Tibet is a prime example of this 21st-century phenomenon of statelessness in a world of nation-states.
Jampa says that he had so many conversations like this that occasionally his mind has an auto-pilot nature to it when fending these questions.
Sometimes it seems almost like a script out of a boring sitcom of a scene where the strange but charismatic (incredibly specific, I know) young stranger greets the main family and is questioned about his ancestry, says Jampa.
Jampa says that fending these questions off is not what he fears, “I fear the fact that I will be reminded once again that I have no solid answer to the question of Where do you come from?”
What is someone’s national identity? And how can one feel it so strongly yet have no proof to show for it. Is it just a common land, a common government, a common birth that hands you your identity? Is it an invisible collar that is tied the moment you are born?
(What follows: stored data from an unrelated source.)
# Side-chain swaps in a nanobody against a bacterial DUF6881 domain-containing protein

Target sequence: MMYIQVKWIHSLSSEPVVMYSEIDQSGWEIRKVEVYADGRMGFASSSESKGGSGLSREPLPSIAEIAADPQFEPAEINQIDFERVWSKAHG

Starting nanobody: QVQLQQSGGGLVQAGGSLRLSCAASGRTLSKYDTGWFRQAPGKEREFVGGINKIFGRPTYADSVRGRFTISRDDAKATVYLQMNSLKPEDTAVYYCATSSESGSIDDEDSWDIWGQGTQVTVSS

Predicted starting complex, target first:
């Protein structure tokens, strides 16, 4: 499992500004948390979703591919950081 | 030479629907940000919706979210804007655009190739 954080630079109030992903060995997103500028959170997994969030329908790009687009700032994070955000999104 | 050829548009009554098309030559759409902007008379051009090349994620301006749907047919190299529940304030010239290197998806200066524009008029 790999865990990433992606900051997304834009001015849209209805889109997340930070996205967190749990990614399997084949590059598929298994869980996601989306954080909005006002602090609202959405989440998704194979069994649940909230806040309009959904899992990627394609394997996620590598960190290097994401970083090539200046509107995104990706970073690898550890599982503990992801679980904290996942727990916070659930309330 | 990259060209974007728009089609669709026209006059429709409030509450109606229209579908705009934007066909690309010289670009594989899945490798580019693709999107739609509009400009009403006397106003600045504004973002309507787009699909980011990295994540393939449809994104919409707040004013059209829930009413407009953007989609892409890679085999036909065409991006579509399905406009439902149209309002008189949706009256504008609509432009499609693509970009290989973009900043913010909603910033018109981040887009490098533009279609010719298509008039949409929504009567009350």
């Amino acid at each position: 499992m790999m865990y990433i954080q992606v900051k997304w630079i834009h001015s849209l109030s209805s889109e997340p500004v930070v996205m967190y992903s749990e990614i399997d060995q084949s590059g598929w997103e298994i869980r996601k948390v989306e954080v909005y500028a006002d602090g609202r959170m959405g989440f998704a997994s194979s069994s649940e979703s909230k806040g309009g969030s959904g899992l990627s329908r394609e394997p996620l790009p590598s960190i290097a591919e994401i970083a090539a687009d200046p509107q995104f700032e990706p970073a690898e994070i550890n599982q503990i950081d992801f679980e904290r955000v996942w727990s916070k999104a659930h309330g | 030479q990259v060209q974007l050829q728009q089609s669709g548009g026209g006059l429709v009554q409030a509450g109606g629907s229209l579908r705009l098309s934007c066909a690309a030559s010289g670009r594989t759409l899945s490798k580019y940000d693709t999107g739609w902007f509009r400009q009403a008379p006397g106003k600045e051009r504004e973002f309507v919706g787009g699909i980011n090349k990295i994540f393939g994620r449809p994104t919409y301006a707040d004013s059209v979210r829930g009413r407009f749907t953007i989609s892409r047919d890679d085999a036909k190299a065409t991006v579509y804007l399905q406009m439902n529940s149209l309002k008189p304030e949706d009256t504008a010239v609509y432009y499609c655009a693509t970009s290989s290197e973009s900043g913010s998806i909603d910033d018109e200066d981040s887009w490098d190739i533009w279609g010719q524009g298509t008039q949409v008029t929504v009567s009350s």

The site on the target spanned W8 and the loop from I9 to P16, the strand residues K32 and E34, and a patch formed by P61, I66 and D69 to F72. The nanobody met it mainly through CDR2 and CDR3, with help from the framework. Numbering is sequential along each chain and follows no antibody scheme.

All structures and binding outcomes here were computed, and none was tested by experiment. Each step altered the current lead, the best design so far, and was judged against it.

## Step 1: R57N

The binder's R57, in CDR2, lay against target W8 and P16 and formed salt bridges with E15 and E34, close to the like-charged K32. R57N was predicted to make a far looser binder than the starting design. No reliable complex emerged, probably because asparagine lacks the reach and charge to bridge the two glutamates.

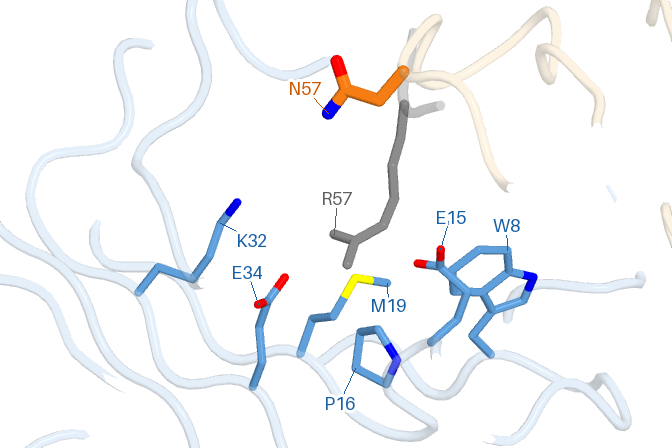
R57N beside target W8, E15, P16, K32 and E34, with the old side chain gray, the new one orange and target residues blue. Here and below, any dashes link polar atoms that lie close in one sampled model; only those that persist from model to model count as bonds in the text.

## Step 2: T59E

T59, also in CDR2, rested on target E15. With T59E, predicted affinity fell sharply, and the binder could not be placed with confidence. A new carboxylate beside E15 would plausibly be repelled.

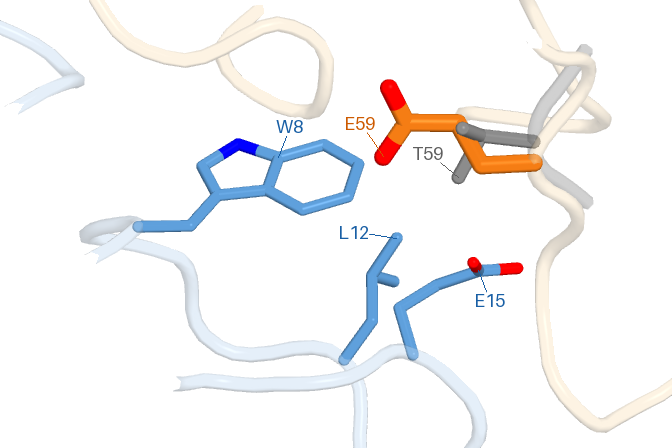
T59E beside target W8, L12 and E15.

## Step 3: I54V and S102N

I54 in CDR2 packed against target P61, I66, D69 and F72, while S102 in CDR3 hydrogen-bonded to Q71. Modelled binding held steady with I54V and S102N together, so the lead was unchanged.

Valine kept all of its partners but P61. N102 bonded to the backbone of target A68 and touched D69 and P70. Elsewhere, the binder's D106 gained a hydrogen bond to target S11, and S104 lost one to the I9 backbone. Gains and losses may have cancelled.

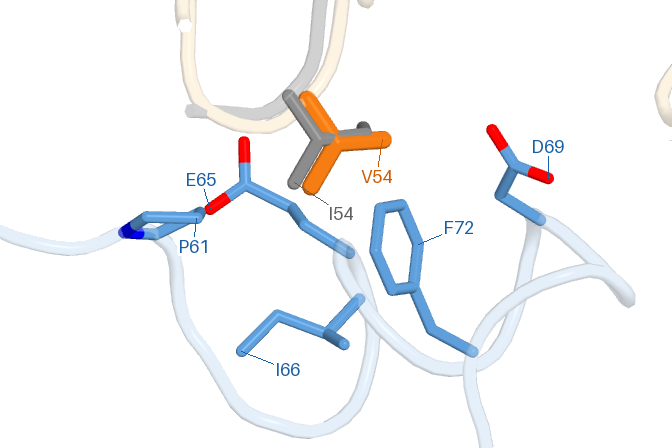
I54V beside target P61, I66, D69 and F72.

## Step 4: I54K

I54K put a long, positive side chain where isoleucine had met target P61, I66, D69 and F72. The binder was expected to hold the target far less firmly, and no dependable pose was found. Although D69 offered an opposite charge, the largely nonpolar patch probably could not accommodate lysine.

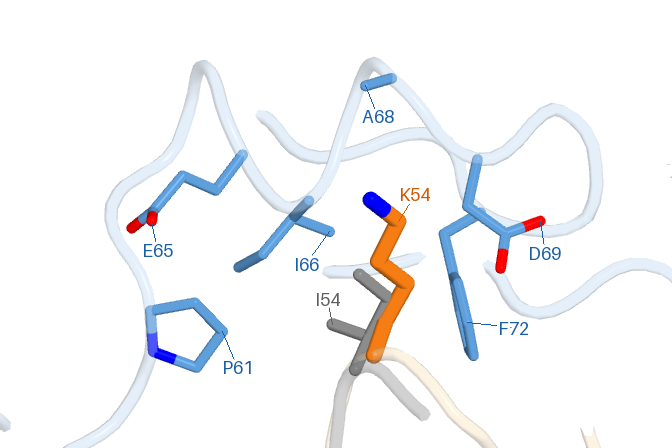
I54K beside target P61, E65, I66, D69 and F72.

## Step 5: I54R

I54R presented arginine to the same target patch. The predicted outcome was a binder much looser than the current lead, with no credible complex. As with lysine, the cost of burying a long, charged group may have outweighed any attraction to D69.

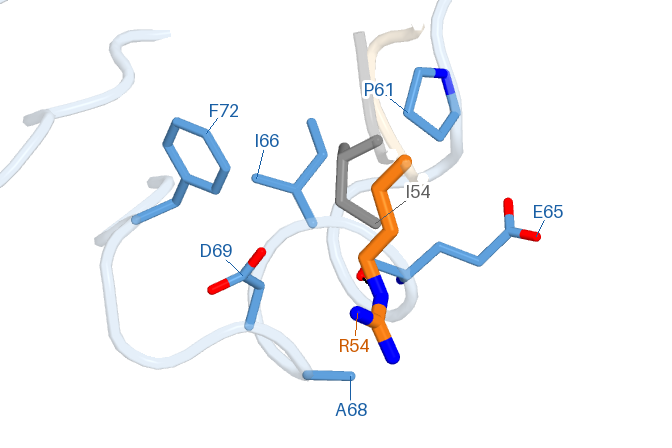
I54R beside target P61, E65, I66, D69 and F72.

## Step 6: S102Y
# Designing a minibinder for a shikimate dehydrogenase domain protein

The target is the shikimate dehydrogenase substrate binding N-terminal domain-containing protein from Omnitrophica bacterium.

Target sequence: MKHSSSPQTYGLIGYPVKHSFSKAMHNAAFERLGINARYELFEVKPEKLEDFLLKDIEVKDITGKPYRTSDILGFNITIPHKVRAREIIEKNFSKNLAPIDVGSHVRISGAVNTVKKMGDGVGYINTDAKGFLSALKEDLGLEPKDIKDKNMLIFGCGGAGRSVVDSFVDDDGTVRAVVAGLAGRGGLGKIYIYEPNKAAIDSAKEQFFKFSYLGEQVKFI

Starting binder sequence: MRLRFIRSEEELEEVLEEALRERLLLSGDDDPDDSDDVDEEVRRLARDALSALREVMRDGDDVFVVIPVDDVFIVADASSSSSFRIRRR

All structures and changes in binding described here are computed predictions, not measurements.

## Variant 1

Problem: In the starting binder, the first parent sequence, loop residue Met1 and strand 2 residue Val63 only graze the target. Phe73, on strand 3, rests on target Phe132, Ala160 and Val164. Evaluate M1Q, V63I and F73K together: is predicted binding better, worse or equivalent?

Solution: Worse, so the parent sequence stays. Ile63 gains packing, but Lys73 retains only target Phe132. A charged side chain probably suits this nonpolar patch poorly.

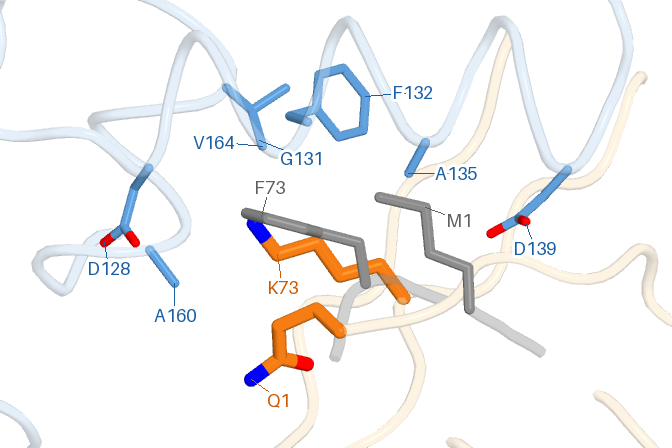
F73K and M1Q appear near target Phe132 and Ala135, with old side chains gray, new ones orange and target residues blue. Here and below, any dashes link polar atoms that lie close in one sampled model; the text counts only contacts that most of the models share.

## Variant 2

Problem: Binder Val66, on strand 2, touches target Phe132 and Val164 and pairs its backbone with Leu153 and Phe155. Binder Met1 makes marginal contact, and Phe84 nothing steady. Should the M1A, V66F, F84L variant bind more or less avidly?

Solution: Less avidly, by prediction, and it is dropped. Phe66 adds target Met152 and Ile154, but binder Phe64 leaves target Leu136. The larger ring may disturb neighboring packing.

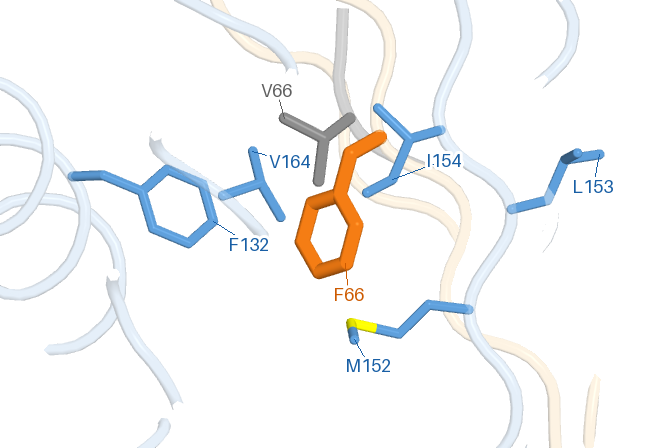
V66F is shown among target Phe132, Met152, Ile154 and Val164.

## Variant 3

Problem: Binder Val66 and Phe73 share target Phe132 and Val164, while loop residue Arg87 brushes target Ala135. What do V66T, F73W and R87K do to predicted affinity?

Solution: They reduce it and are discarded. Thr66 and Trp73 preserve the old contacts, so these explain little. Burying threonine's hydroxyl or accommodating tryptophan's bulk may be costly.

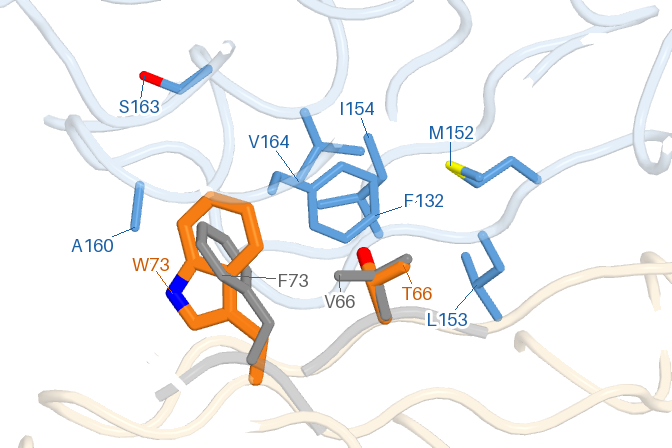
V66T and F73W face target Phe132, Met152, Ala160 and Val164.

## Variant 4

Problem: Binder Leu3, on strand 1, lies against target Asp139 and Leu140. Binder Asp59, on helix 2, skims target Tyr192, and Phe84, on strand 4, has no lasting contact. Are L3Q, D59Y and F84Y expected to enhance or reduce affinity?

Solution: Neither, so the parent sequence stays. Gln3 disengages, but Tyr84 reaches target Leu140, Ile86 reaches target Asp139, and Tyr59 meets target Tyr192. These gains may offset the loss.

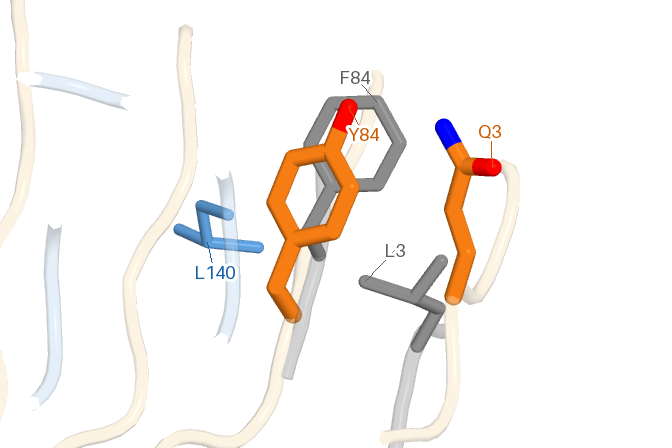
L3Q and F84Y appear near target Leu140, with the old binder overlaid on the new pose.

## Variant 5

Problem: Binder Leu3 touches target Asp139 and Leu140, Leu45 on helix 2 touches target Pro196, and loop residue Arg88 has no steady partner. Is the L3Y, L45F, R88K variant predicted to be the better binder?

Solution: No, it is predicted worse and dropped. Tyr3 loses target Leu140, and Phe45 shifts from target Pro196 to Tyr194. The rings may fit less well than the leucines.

What is it and where does it come from? Someone calls themselves American, Indian, Chinese.
Jampa says that if he calls himself a Tibetan, a question arises that Tibet is no more regarded as a country.
Americans have America, Britishers have their UK, so do Indians, their India but what do the Tibetans have? We have nothing but empty talks and legends of a prosperous and free past, says Jampa.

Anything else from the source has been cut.